One number is the whole answer: the tally of lines in the records that include the word "near".

BEGIN Listed entries

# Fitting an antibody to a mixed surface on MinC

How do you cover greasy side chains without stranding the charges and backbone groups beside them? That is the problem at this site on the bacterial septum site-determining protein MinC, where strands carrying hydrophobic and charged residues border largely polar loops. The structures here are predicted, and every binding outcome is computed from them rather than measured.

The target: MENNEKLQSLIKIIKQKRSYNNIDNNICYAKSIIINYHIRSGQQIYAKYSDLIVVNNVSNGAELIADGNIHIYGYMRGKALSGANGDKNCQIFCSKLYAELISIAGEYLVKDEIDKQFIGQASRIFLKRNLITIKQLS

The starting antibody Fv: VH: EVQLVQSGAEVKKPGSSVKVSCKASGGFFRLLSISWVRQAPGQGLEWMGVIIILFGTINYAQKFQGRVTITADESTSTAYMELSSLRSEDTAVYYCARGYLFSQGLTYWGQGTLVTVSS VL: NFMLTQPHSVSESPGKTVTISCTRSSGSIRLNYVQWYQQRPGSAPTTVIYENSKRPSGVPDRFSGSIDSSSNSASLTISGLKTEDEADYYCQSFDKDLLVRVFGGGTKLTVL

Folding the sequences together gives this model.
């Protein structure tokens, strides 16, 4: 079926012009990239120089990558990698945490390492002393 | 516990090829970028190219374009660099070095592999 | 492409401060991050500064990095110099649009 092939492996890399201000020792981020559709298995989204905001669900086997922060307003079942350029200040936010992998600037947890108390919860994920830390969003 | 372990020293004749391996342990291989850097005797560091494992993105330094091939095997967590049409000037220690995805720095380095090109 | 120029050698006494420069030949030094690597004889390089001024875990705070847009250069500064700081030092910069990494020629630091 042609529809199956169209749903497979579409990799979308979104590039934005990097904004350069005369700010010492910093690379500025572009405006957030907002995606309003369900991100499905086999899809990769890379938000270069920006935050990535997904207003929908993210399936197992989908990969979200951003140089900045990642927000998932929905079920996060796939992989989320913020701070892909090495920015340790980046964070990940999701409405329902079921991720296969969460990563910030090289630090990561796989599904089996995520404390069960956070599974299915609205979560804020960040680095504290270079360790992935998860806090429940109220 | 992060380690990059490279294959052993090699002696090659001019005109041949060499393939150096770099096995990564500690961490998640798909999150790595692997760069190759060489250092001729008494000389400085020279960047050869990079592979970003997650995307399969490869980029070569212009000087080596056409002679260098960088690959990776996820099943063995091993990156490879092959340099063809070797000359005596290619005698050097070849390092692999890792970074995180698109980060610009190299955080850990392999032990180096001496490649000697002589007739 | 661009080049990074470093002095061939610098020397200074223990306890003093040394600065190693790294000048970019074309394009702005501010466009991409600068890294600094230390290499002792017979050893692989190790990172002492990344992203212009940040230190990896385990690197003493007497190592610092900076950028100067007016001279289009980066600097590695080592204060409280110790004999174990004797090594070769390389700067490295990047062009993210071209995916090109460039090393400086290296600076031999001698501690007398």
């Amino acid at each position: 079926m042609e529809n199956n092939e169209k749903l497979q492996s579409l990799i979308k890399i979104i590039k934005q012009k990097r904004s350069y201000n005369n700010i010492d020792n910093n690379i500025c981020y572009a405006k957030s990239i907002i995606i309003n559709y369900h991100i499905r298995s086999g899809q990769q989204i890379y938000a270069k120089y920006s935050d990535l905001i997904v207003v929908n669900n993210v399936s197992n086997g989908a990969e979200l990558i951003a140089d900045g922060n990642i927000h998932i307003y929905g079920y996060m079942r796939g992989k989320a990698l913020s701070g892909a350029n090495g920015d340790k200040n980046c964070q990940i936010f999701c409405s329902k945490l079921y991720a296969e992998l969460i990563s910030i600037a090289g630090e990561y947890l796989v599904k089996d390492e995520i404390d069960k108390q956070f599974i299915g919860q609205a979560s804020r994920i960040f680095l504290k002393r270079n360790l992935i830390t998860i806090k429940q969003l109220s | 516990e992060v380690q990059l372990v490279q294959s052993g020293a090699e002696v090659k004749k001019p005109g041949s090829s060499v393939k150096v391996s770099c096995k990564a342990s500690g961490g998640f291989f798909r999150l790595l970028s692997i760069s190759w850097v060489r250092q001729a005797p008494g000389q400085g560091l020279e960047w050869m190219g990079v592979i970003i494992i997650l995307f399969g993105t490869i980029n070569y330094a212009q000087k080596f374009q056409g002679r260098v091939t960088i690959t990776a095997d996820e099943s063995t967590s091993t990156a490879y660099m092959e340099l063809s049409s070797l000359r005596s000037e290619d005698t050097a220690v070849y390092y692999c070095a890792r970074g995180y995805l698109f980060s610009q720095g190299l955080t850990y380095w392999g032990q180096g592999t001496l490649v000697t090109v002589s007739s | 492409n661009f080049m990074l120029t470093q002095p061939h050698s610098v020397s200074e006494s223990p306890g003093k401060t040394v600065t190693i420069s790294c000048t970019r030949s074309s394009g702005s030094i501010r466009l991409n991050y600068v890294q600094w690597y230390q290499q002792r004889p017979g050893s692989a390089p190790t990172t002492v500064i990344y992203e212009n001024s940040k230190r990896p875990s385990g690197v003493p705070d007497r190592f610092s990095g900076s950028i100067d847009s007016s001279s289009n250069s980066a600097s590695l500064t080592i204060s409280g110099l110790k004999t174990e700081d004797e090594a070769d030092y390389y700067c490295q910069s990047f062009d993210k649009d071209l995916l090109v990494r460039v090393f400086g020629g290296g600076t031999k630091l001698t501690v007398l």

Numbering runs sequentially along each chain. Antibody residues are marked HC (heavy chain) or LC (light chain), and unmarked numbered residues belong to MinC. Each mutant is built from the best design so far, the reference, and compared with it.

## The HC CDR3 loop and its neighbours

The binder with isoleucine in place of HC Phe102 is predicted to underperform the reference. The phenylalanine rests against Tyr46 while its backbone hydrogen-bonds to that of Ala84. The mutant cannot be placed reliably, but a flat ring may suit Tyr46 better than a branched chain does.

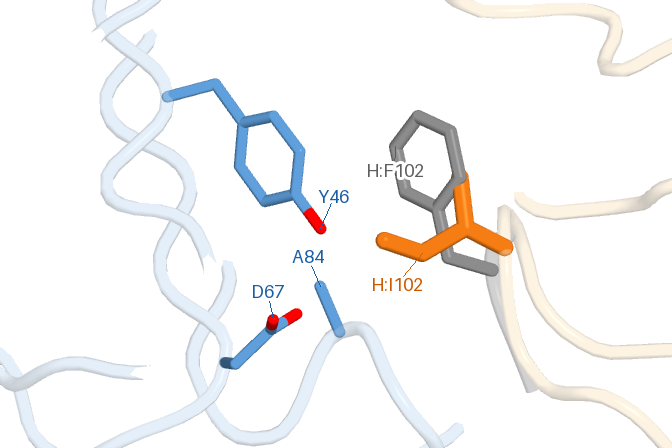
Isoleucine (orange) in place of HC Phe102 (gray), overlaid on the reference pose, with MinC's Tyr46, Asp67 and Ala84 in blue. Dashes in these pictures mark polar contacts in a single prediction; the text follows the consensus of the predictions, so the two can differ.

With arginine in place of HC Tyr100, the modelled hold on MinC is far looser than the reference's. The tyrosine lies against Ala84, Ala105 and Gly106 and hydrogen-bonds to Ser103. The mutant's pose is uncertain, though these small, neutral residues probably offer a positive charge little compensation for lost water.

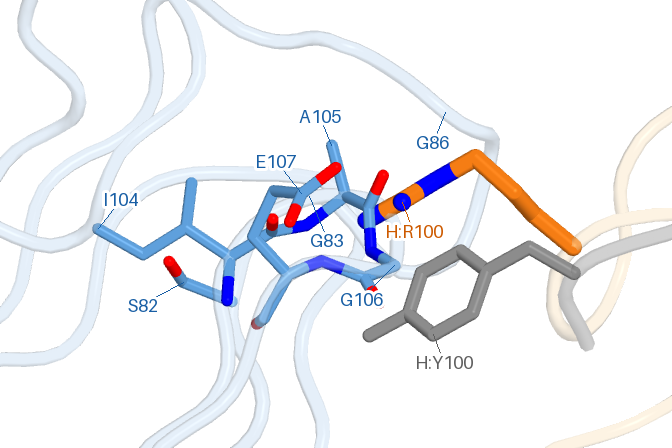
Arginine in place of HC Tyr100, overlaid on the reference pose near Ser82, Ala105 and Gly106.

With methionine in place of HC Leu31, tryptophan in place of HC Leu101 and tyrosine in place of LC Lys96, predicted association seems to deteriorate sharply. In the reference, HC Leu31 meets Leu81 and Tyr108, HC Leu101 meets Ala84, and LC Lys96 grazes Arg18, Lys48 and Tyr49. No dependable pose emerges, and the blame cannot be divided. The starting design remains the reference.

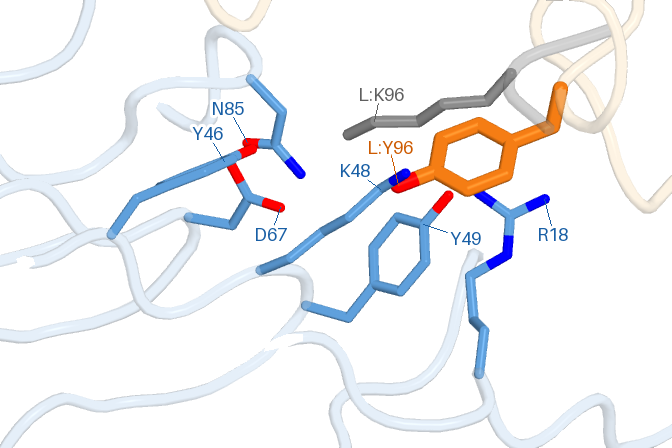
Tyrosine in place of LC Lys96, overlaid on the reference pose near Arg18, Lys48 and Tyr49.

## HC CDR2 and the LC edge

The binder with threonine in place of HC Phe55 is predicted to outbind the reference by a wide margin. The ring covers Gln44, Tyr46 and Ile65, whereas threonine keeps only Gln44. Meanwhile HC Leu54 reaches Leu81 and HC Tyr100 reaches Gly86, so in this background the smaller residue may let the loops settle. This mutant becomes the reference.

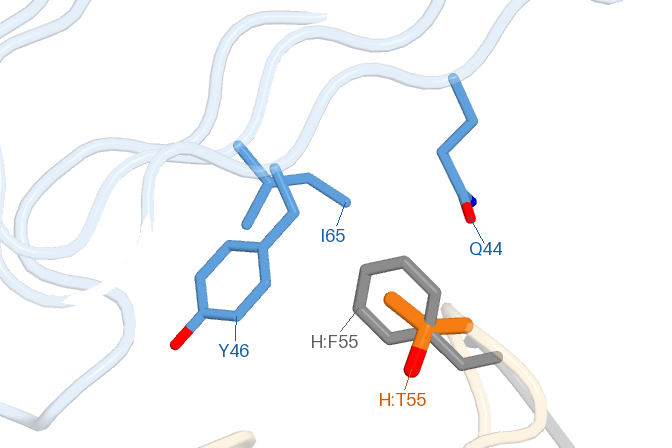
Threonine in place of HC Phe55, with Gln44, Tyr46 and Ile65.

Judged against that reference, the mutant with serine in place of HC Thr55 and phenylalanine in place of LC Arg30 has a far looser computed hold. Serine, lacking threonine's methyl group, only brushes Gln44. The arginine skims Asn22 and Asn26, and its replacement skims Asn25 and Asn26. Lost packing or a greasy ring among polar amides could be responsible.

END Listed entries

Result below: 2